The syntheses, characterization and applications of cyclopentadienyltitanium triflate and bistriflimide complexes have been investigated. To pursue these aims the preparation of and structural investigations on a series of titanium triflate derivatives as well as the corresponding bistriflimide complexes of titanium has been explored. Our search for an alternative to the triflate ligand led us to the bistriflimide anion (N(SO₂CF₃)₂ or NTf₂). This anion appears to satisfy the criteria for a good, weakly-coordinating anion; i.e., it has a low overall charge of -1, a high degree of charge delocalization, good solubility and kinetic stability.

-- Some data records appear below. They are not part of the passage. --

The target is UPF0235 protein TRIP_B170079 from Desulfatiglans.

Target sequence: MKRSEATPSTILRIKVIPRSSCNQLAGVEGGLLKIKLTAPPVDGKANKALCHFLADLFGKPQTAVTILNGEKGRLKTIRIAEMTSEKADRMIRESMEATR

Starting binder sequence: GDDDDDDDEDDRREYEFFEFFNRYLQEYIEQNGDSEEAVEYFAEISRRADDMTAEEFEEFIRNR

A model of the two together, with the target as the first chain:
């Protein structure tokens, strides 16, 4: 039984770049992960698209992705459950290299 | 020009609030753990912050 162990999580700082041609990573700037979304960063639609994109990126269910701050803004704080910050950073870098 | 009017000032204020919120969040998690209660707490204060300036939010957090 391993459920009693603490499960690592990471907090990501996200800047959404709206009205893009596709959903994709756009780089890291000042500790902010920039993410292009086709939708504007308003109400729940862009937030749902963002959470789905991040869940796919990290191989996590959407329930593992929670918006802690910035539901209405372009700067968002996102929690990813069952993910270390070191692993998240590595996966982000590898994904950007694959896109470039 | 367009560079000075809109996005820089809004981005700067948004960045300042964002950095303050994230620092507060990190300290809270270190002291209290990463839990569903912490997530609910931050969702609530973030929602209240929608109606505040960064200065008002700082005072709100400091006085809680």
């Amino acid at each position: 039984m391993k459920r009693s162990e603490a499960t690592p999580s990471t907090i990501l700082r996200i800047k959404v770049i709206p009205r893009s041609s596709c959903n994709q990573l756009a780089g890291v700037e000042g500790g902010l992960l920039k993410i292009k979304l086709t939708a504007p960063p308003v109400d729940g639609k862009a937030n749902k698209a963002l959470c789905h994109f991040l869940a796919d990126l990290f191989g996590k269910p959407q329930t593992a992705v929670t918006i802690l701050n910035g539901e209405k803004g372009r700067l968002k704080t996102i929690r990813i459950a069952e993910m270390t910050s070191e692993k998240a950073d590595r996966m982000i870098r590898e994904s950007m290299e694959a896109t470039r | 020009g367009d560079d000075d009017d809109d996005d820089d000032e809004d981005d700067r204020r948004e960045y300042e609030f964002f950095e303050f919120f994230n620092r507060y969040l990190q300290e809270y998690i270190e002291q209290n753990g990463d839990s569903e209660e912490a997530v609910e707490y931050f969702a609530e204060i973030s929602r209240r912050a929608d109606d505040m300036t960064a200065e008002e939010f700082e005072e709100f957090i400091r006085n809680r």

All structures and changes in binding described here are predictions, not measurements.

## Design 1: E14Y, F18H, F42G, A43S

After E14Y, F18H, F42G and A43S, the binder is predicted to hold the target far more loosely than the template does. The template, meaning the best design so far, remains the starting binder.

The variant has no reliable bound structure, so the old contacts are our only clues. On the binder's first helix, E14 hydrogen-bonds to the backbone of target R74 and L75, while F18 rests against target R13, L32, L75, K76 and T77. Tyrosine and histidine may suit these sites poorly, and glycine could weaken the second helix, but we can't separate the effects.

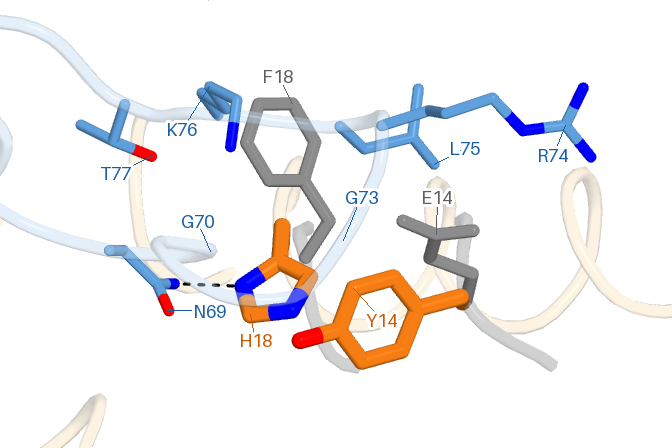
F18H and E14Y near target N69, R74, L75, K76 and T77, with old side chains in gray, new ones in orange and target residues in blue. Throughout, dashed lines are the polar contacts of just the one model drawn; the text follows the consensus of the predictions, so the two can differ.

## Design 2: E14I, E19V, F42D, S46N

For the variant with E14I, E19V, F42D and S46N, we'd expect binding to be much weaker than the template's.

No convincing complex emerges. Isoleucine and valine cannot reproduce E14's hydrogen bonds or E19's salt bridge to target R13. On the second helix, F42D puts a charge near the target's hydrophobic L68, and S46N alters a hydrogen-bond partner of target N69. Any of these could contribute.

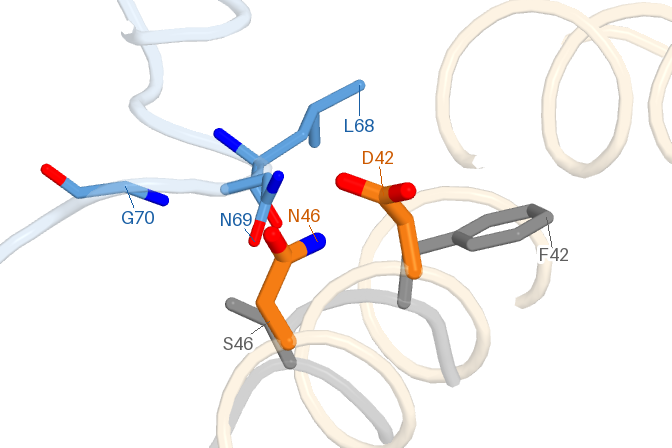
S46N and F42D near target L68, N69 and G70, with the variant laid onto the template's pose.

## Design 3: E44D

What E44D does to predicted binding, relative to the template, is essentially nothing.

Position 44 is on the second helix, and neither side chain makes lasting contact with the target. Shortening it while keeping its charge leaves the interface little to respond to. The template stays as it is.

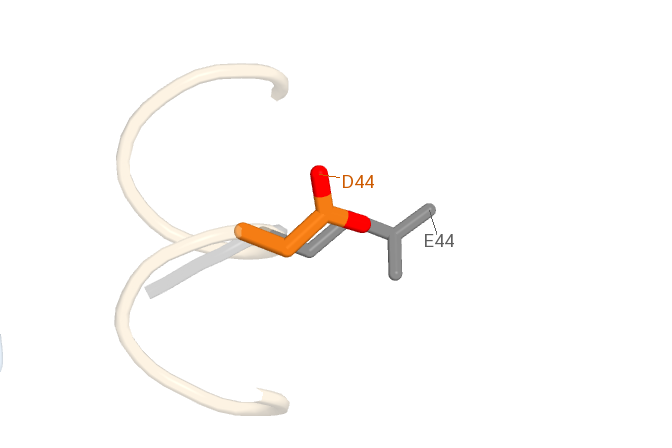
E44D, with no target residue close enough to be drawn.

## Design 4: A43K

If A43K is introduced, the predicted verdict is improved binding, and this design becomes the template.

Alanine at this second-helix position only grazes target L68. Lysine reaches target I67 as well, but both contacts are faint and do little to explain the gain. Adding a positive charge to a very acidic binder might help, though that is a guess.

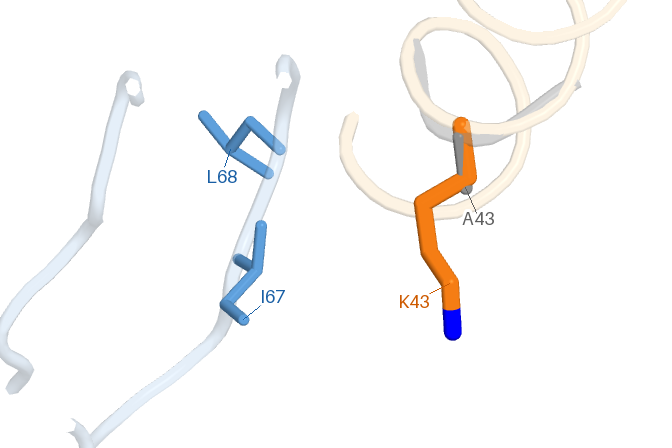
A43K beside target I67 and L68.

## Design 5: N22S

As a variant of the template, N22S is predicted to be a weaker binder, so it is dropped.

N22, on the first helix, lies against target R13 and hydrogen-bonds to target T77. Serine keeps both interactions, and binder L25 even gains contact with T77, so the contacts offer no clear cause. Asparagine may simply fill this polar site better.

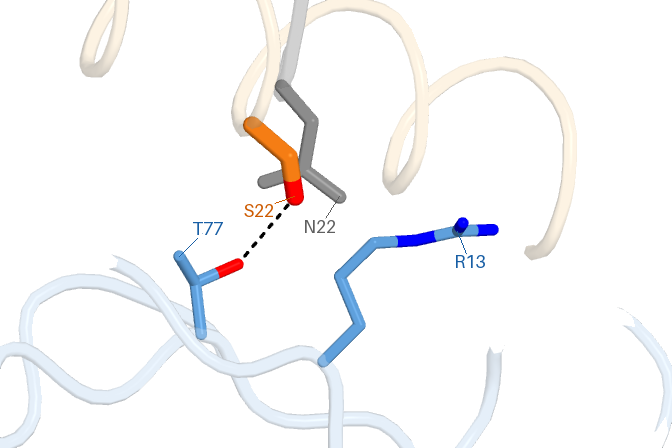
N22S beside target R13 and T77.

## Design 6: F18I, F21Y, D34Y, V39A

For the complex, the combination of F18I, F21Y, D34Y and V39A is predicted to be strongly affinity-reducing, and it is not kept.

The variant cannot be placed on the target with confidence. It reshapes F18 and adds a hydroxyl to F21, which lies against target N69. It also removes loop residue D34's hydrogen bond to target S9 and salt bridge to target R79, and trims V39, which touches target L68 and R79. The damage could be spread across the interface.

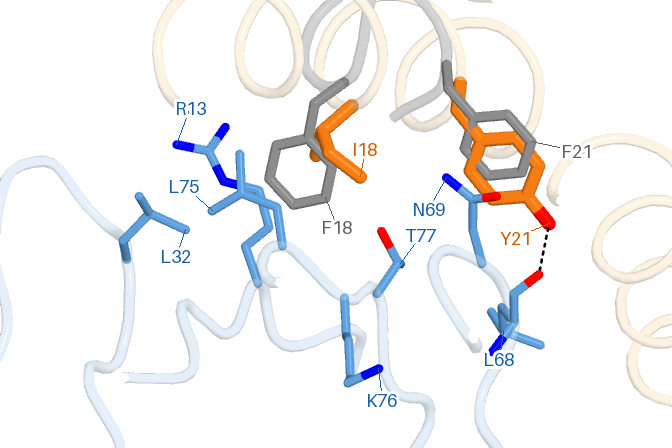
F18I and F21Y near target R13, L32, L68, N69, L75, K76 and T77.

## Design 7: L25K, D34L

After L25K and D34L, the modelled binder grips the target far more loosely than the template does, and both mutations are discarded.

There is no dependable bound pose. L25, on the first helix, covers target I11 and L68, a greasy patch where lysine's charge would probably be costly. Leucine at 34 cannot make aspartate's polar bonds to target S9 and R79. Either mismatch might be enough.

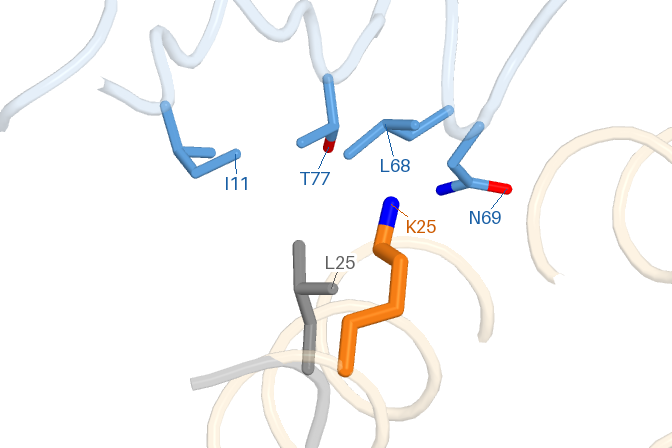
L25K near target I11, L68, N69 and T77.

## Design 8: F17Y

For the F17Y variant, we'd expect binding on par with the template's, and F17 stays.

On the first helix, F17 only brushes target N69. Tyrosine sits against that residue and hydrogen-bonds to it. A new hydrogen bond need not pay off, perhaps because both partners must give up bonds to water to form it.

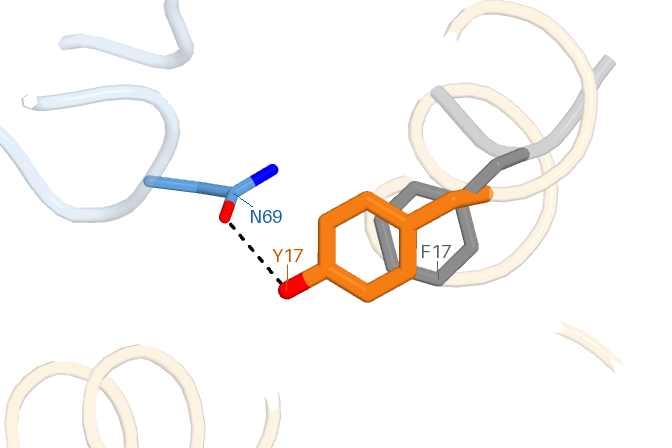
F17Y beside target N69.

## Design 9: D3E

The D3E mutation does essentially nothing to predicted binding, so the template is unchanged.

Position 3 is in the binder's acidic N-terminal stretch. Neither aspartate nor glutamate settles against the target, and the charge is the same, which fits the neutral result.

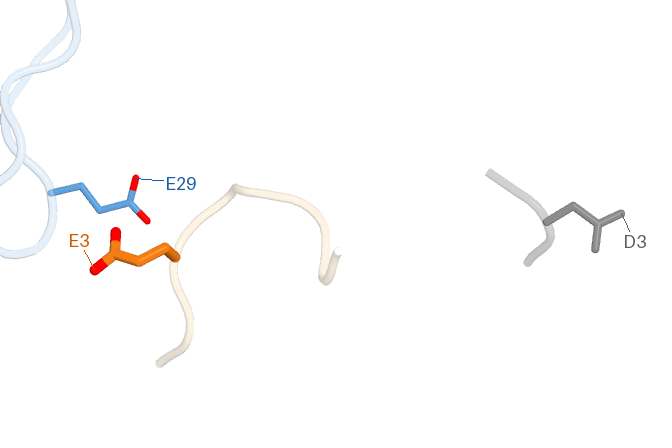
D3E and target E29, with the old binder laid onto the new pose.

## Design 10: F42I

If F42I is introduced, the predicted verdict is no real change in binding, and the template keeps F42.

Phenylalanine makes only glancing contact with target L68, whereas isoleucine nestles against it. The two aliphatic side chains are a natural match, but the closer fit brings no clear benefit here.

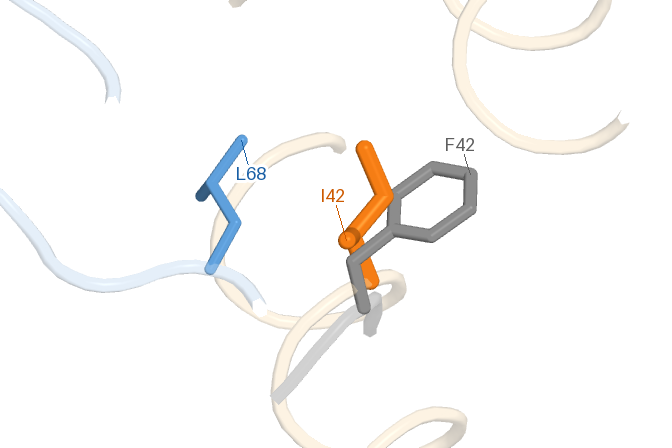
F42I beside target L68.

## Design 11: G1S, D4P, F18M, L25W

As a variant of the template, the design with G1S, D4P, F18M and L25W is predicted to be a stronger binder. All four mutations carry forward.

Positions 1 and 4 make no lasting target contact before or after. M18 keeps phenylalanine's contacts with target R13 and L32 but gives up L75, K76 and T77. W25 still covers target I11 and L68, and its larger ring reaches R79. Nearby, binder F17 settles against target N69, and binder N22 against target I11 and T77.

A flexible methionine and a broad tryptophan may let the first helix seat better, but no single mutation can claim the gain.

This anion also has the potential for diversity with the use of its homologues or unsymmetrical imides such as the perfluoromethylsulfonyl perfluorobutylsulfonylimide reported by DesMarteau. The application of these complexes as catalysts lead to the efficient syndiotactic polymerization of styrene.

References

• Preparation and characterization of half-sandwich (pentamethylcyclopentadienyl)(triflato)titanium(IV) complexes: Solid-state structural motifs and catalysis studies
  S. C. Ngo, P. J. Toscano, and J. T. Welch, Helv. Chim. Acta, 2002, 85, 3366-82. abstract
• Triflimide Containing Catalysts for Polymerization
  U.S. Patent 5,986,120, 16 November 1999. PCT Int. Appl. WO 9940124. European Patent EP 1053259. J. T. Welch, R. U. Claessen, and S. C. Ngo, Research Foundation of the State University of New York.
• Bistriflate Titanium Complexes for the Polymerization of Styrene
  S. C. Ngo, J. T. Welch, J. Okuda, and P. J. Toscano, Polymer Preprints, 1996, 37, 330-331.